◆ PROMPT
Instruction for the entries below: return the part that opens with the line containing "Trial 6 paired" and closes with the line containing "Trial 7, I to", exactly, and no pictures.

◆ DATA SHOWN
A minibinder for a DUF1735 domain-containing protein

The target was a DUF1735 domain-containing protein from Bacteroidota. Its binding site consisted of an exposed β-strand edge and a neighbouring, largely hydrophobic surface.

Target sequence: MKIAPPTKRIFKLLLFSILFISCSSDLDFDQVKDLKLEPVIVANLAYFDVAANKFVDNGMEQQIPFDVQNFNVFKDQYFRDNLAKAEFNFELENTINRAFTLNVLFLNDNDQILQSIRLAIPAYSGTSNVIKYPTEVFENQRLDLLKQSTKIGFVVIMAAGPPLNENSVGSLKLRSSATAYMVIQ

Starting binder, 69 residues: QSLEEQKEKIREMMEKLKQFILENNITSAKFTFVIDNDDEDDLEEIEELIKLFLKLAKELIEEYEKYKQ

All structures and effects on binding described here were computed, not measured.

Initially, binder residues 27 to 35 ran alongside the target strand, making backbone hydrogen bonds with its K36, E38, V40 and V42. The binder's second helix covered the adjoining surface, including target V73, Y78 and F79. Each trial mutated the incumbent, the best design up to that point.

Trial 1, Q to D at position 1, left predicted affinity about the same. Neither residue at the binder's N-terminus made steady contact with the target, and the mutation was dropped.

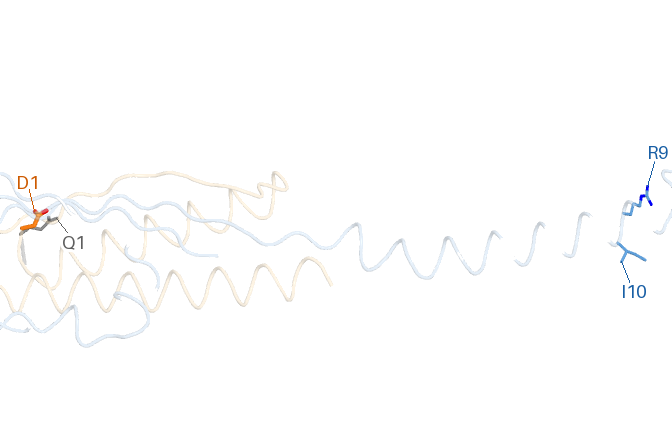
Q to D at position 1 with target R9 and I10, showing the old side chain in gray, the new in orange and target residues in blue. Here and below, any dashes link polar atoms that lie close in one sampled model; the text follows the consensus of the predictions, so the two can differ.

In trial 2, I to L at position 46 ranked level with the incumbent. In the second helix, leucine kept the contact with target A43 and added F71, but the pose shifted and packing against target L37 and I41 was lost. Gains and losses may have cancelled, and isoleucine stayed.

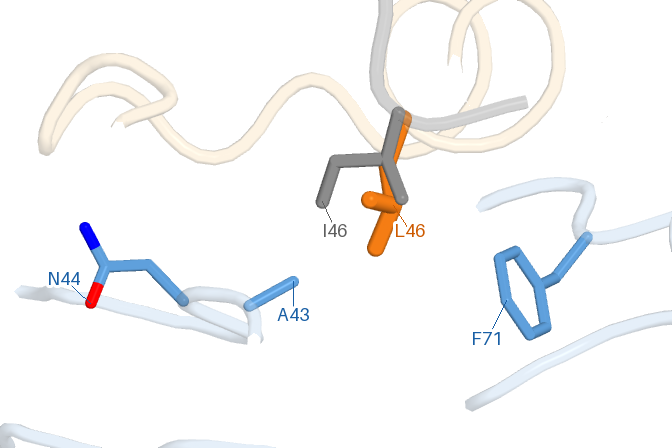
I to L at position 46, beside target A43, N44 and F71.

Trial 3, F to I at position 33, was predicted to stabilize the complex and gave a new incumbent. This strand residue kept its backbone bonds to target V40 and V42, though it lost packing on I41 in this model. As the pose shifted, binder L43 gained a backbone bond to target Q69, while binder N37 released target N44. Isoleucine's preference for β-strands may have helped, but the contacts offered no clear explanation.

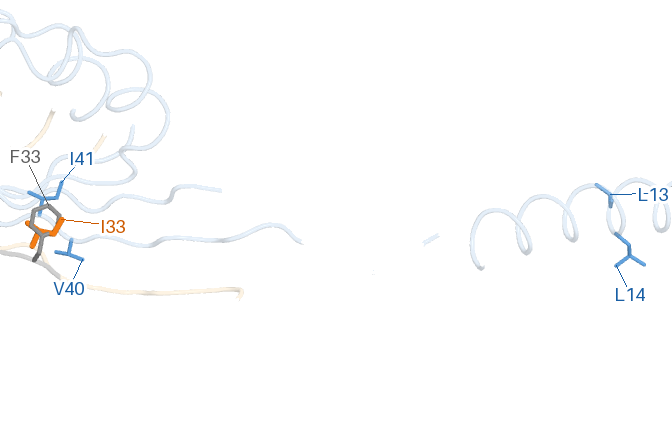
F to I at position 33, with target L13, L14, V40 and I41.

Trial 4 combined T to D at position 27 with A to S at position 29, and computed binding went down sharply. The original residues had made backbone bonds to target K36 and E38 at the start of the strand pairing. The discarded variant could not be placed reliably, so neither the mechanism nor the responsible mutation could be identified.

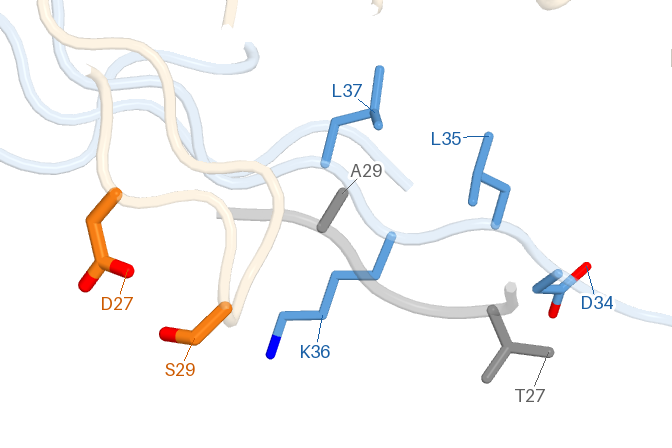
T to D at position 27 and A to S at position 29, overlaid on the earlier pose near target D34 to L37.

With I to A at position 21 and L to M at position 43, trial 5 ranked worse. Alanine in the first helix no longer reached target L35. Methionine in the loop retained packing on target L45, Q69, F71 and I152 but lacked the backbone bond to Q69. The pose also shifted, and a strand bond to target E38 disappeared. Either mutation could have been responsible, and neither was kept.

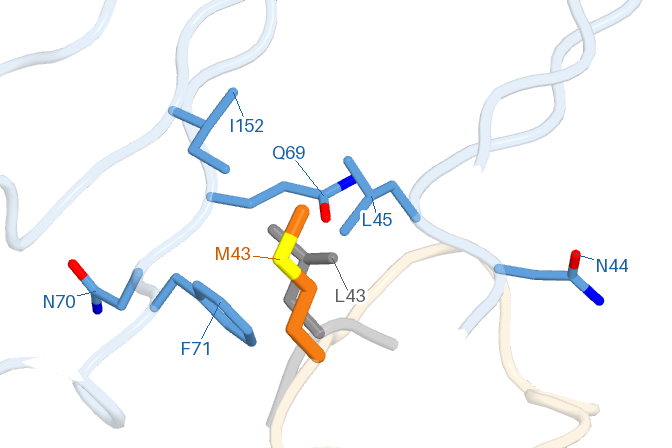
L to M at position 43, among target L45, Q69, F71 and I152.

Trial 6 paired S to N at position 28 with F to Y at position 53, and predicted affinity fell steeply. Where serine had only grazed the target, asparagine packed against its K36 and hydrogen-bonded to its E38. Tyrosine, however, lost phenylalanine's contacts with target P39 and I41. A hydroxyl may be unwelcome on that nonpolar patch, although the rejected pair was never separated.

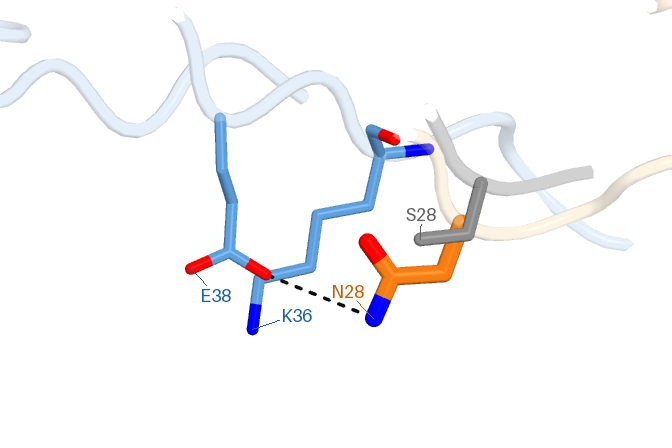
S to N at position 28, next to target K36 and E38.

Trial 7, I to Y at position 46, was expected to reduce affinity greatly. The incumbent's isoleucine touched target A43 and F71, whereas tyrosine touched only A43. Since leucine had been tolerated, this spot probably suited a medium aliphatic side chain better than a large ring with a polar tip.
==
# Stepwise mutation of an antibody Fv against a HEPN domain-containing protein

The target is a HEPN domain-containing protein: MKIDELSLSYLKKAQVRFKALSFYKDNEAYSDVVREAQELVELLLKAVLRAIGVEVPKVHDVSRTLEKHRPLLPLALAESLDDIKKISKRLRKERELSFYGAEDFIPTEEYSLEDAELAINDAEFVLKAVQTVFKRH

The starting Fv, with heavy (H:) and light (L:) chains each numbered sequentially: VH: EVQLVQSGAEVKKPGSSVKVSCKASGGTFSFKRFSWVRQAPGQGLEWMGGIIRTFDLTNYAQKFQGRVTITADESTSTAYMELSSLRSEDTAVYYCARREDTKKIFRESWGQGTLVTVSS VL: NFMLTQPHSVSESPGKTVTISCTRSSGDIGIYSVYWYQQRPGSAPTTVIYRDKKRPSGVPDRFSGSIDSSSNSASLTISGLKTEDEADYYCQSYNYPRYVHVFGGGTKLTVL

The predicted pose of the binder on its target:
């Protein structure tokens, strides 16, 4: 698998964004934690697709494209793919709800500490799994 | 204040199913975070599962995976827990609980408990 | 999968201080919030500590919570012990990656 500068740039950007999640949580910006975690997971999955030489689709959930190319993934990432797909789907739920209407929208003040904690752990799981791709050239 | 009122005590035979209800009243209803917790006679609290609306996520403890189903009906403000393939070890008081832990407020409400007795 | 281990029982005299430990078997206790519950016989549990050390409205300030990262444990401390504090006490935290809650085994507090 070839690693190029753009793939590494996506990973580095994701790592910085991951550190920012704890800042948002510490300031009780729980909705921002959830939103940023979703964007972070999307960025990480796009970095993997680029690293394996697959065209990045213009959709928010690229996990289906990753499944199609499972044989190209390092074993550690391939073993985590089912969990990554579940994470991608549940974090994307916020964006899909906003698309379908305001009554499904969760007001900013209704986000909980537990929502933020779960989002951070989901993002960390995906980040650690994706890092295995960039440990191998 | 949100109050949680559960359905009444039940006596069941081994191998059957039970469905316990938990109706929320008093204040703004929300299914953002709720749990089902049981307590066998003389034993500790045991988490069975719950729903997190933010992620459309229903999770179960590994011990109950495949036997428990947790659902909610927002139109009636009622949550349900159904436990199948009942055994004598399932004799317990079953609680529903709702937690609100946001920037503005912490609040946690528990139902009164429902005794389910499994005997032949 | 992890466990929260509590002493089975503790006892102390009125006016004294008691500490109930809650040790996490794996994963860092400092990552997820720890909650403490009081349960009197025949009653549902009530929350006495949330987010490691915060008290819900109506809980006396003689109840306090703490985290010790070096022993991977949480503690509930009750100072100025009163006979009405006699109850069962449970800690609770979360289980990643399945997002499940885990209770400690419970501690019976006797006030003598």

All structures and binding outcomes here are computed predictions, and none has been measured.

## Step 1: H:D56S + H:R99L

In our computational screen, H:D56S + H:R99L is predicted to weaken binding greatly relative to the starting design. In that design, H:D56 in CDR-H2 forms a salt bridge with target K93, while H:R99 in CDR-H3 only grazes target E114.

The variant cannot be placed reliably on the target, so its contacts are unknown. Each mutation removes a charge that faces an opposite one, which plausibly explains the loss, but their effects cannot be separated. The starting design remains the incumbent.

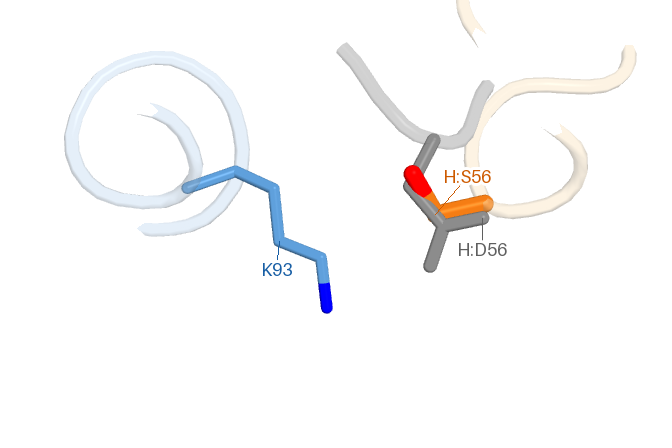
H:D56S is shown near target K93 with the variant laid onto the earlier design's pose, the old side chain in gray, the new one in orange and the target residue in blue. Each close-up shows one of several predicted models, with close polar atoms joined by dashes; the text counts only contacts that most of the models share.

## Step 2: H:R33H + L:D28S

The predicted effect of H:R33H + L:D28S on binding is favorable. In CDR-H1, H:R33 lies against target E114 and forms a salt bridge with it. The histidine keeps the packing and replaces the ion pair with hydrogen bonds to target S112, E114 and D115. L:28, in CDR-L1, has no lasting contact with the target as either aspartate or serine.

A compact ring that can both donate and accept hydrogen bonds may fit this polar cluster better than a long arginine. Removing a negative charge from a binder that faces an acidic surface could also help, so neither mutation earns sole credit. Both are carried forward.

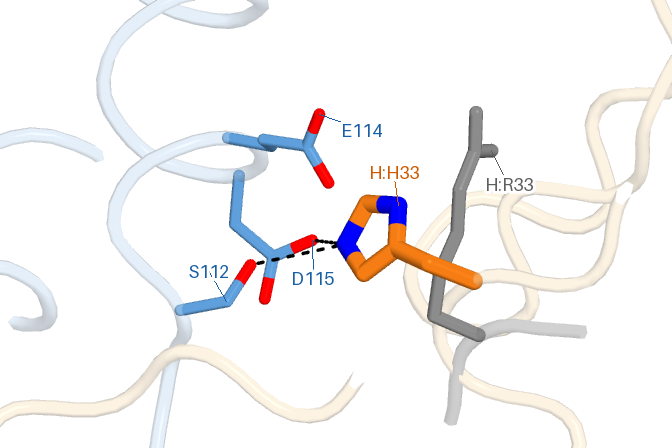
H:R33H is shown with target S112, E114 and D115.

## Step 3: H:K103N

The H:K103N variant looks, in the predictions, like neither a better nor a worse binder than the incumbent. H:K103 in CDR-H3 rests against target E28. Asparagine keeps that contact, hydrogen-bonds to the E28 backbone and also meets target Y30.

◆ REPLY
Trial 6 paired S to N at position 28 with F to Y at position 53, and predicted affinity fell steeply. Where serine had only grazed the target, asparagine packed against its K36 and hydrogen-bonded to its E38. Tyrosine, however, lost phenylalanine's contacts with target P39 and I41. A hydroxyl may be unwelcome on that nonpolar patch, although the rejected pair was never separated.

S to N at position 28, next to target K36 and E38.

Trial 7, I to Y at position 46, was expected to reduce affinity greatly. The incumbent's isoleucine touched target A43 and F71, whereas tyrosine touched only A43. Since leucine had been tolerated, this spot probably suited a medium aliphatic side chain better than a large ring with a polar tip.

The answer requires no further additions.